If the pressure fluctuation value during suction or its integrated value is a pressure fluctuation value that exceeds the set value, which is expected to occur at the suction speed at that time, etc.,
The control unit determines that normal suction could not be performed, assuming that clogging or the like due to foreign matter contained in the liquid occurred during suction. Further, when the pressure fluctuation value is much smaller than the expected set value, the control unit determines that the normal suction cannot be performed because the liquid is insufficient during the suction.

In these cases, the control unit issues an error signal or a sample shortage signal to notify the measurer of that fact.

After the suction is completed, the electromagnetic valve 7 is closed. When the normal suction is performed, the probe 1 is then moved up, rotated to the position of the analysis container M, and then lowered to insert the probe 1 into the analysis container M.

Subsequently, the syringe pump 2 is pushed up,
A predetermined amount of liquid is discharged. At this time, since the electromagnetic valve 7 is closed, when the syringe pump is pushed in, the fluid is not in communication with the pressure sensor that produces the damper effect.
Therefore, the liquid can be discharged without being affected by the pressure sensor, and highly accurate dispensing can be performed.

After the discharge is completed, the probe 1 is raised and rotated to above the cleaning position where the cleaning container C is located. The probe 1 is lowered at that position, and the inner surface and outer surface of the probe 1 are washed with a washing liquid.

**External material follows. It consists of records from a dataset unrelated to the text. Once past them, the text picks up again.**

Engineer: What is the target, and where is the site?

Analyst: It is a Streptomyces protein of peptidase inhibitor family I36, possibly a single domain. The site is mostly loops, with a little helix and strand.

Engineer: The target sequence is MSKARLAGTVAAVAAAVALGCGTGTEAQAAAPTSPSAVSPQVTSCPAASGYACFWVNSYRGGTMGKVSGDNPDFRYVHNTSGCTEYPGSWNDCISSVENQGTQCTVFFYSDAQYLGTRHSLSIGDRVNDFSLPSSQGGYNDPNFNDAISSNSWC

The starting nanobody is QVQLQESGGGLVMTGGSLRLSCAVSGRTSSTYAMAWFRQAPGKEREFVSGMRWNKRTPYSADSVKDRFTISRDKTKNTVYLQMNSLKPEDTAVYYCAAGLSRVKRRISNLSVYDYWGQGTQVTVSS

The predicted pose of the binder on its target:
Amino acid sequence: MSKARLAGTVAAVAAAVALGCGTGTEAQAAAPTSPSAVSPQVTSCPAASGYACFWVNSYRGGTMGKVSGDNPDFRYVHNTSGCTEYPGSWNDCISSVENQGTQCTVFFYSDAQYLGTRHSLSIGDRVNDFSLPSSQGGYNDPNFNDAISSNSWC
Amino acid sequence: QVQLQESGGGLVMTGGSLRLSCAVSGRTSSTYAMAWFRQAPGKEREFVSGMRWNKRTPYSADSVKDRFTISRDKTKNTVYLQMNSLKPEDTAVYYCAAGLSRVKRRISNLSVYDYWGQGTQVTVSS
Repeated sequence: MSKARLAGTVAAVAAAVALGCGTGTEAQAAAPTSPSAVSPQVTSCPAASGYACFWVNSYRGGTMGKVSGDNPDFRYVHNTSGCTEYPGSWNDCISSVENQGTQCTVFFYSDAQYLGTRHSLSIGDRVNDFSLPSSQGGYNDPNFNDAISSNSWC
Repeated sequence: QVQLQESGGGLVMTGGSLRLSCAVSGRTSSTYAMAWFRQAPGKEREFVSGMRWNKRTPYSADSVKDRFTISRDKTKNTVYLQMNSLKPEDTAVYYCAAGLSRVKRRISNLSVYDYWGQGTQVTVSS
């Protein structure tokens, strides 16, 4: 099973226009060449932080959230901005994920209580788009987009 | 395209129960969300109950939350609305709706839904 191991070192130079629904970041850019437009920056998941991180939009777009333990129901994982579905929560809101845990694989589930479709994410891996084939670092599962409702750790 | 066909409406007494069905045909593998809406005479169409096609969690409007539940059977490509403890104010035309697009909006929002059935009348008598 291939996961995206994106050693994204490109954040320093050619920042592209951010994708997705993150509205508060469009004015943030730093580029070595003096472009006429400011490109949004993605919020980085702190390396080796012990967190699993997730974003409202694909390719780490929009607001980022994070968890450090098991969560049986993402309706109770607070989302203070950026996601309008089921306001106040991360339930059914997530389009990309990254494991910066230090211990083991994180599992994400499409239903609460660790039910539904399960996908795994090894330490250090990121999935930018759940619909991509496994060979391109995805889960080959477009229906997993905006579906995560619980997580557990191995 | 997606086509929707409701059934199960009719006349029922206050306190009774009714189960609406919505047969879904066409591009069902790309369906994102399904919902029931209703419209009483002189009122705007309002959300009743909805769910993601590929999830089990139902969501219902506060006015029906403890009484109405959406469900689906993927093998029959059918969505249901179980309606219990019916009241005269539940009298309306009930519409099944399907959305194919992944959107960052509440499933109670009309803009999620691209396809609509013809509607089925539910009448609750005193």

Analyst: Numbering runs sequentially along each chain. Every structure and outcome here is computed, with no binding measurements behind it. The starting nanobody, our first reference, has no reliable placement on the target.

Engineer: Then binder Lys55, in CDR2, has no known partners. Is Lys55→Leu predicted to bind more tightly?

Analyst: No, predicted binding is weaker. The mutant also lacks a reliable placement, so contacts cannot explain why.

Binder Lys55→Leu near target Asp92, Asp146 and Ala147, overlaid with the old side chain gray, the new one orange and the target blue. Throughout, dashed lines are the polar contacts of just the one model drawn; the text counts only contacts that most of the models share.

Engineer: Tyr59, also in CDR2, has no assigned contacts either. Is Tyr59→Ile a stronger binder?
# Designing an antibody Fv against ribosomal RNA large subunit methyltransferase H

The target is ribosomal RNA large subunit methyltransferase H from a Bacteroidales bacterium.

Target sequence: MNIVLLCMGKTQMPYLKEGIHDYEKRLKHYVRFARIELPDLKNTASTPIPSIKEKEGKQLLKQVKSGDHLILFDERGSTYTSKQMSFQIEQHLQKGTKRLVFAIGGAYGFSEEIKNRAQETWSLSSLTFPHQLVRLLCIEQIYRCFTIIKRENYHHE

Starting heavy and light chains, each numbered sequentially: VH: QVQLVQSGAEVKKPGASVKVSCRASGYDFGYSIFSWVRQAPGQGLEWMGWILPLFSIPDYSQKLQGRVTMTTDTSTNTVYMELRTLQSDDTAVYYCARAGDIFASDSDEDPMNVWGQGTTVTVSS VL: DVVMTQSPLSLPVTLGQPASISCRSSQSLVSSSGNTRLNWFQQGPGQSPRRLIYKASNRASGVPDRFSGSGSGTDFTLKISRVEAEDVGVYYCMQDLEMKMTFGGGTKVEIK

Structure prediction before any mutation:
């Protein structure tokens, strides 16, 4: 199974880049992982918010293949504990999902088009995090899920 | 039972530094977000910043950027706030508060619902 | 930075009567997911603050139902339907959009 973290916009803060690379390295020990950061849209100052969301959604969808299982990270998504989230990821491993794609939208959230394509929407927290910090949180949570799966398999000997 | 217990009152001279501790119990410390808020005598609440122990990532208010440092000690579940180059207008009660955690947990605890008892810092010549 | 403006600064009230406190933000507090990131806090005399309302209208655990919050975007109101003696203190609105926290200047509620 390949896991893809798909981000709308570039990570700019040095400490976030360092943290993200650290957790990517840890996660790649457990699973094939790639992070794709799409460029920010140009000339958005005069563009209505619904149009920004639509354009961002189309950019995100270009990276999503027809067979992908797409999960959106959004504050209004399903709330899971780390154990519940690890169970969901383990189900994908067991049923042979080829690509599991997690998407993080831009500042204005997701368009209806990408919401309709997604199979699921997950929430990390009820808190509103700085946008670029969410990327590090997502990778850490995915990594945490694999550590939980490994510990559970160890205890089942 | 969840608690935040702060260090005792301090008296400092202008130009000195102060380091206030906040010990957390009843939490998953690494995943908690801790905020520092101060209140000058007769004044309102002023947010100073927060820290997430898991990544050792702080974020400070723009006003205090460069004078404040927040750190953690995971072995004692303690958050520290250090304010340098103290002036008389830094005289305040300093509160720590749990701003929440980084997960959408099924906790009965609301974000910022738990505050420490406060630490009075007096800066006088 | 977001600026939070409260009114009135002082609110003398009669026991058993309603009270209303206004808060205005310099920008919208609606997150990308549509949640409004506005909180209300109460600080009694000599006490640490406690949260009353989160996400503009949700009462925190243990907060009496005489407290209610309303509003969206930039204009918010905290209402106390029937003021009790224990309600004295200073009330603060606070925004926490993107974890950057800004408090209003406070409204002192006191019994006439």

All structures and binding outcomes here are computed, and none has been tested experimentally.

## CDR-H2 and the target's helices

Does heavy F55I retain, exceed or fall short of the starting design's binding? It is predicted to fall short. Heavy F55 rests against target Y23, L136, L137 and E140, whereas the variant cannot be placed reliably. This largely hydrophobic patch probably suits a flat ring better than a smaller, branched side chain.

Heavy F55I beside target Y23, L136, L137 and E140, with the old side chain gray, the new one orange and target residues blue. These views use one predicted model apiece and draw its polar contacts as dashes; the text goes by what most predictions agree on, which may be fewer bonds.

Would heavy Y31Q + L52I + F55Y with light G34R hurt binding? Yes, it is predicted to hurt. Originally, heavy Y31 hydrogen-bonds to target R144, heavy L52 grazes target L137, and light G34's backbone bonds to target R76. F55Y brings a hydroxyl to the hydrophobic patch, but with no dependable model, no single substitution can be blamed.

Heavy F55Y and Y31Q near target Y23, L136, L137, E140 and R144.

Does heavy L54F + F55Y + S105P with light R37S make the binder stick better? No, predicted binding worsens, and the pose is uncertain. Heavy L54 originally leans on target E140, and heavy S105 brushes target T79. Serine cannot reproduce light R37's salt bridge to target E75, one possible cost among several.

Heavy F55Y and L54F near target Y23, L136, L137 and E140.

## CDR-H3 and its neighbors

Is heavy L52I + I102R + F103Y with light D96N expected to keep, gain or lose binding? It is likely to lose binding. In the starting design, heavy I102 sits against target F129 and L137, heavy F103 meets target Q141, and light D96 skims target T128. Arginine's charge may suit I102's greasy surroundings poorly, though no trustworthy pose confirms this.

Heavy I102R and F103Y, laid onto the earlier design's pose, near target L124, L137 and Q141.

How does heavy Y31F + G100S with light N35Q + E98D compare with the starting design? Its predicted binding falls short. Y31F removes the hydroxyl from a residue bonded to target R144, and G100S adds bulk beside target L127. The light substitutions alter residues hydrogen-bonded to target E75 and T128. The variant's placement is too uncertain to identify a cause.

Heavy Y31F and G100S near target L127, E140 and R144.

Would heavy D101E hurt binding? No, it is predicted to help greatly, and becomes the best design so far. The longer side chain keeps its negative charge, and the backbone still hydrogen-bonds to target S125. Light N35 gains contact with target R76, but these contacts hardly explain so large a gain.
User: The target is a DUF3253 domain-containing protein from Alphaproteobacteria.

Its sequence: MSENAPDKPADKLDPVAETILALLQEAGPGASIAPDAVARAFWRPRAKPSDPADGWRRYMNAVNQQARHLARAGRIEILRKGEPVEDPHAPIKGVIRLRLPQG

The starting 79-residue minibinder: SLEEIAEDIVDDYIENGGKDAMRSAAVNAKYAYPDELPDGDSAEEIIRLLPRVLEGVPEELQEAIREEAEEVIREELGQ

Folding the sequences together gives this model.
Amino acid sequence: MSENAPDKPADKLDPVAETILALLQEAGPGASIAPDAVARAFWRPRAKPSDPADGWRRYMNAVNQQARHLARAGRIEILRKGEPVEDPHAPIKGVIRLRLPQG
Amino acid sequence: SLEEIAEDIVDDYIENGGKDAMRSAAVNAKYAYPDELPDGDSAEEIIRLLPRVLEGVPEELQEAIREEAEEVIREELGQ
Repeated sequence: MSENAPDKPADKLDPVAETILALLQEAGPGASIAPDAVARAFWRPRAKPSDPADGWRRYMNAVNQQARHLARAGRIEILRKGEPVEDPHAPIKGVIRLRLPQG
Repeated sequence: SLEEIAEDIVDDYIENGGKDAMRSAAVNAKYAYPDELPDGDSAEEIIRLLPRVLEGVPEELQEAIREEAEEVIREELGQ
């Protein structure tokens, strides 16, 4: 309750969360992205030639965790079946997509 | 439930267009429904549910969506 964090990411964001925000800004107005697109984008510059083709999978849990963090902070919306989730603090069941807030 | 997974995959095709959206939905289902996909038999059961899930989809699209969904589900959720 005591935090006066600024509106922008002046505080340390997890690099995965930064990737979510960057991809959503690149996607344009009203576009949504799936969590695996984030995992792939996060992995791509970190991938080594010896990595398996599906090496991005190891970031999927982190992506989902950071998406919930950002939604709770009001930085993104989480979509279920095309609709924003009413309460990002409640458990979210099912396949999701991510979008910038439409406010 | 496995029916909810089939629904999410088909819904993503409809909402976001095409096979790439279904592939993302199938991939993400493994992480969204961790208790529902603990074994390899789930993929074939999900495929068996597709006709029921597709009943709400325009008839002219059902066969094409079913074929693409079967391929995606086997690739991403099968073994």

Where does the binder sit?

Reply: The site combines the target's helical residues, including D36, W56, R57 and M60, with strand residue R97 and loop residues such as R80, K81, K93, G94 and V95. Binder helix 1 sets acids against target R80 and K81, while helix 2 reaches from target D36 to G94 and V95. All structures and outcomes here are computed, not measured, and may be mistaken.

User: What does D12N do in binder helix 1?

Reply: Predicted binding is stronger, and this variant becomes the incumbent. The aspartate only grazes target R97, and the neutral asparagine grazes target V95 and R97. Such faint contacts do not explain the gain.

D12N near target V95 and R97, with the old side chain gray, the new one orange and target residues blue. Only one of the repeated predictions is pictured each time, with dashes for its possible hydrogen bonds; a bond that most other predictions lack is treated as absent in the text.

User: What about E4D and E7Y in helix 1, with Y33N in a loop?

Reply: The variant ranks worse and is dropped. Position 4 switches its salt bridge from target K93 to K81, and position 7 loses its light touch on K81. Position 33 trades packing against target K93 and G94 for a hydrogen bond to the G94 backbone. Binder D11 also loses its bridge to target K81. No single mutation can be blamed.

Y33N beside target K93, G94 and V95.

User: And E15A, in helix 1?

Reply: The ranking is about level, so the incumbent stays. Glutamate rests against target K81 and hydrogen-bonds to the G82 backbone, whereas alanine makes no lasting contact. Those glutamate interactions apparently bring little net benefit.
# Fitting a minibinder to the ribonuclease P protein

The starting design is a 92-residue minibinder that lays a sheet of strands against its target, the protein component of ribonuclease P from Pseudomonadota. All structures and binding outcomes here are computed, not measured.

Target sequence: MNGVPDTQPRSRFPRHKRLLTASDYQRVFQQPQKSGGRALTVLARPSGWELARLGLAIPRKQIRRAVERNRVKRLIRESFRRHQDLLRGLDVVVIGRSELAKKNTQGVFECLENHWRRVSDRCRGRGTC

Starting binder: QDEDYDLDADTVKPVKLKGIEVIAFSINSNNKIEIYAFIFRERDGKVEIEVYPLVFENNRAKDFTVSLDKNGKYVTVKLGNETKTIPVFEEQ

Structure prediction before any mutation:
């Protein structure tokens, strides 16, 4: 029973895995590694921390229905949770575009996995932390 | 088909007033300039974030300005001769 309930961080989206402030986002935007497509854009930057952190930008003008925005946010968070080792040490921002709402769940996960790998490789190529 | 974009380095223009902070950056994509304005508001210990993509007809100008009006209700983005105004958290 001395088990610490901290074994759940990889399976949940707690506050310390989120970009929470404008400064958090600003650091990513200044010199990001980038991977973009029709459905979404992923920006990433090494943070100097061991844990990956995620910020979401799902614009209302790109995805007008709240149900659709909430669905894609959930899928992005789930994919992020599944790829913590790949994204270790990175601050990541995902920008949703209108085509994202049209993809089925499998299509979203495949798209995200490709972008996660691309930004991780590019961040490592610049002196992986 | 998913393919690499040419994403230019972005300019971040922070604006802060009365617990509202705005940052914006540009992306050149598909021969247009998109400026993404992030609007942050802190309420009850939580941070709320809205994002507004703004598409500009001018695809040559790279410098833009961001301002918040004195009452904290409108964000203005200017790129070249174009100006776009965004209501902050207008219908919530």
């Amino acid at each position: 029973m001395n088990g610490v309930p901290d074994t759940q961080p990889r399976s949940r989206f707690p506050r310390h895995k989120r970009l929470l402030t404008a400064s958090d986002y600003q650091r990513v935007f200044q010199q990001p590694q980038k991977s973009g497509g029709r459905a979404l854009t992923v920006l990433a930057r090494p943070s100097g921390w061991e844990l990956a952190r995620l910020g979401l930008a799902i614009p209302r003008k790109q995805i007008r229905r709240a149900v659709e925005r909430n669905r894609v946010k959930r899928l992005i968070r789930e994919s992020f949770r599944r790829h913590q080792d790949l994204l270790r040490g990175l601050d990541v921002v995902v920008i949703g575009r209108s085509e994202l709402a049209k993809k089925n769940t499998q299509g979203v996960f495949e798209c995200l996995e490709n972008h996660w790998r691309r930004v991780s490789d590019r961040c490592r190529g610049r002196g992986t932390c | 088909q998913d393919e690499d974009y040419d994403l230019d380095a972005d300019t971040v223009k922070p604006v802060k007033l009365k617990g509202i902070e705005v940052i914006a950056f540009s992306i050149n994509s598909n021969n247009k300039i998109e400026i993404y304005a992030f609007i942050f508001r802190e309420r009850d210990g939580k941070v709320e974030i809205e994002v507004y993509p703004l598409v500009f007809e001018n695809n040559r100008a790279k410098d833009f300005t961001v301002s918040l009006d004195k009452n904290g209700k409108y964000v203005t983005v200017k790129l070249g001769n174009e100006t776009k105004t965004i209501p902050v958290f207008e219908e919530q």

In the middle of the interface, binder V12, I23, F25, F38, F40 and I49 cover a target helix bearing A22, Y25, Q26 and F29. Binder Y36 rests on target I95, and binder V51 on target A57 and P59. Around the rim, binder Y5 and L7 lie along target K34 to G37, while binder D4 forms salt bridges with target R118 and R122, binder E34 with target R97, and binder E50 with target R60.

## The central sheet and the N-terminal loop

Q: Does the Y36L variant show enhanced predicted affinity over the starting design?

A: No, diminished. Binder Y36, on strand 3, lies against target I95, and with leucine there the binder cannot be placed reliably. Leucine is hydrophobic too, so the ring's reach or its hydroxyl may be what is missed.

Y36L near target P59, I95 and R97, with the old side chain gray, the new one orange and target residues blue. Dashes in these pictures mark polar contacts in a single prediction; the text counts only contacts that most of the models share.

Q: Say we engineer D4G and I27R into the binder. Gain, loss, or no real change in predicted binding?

After the cleaning is completed, the electromagnetic valve 7 is opened and the probe 1 is moved up and rotated to complete one cycle of sample dispensing operation.

When dispensing the next sample, the same process is repeated from the beginning. After that, a large number of samples can be automatically analyzed by repeating this series of operations.

[0023]

As described above, in the dispensing apparatus of the present invention, the pressure fluctuation is monitored by opening the electromagnetic valve during the suction of the sample. Therefore, it is possible to accurately judge the clogging and the shortage of the sample, and to check the electromagnetic after the suction. Dispensing into the analysis container after closing the valve allows accurate dispensing without being affected by the damper effect of the pressure sensor during dispensing.

[Brief description of drawings]

FIG. 1 is a diagram showing a dispensing device according to an embodiment of the present invention.

FIG. 2 is a view showing a conventional dispensing device.

FIG. 3 is a diagram showing a time chart for explaining the operation of the dispensing apparatus according to the embodiment of the present invention.

[Explanation of symbols]

 1: Probe 2: Syringe pump 3: Tube 4: Pressure sensor 5: T-shaped tube 6: Control part 7: Electromagnetic valve S: Sample container M: Analysis container C: Washing container

Claims (1)

[Claims] 1. A dispensing device in which a branch portion is provided in a tube connecting a suction pump and a dispensing probe and a pressure sensor is attached to a branch line, and an electromagnetic valve is provided between the branch portion and the pressure sensor. Dispensing device characterized by.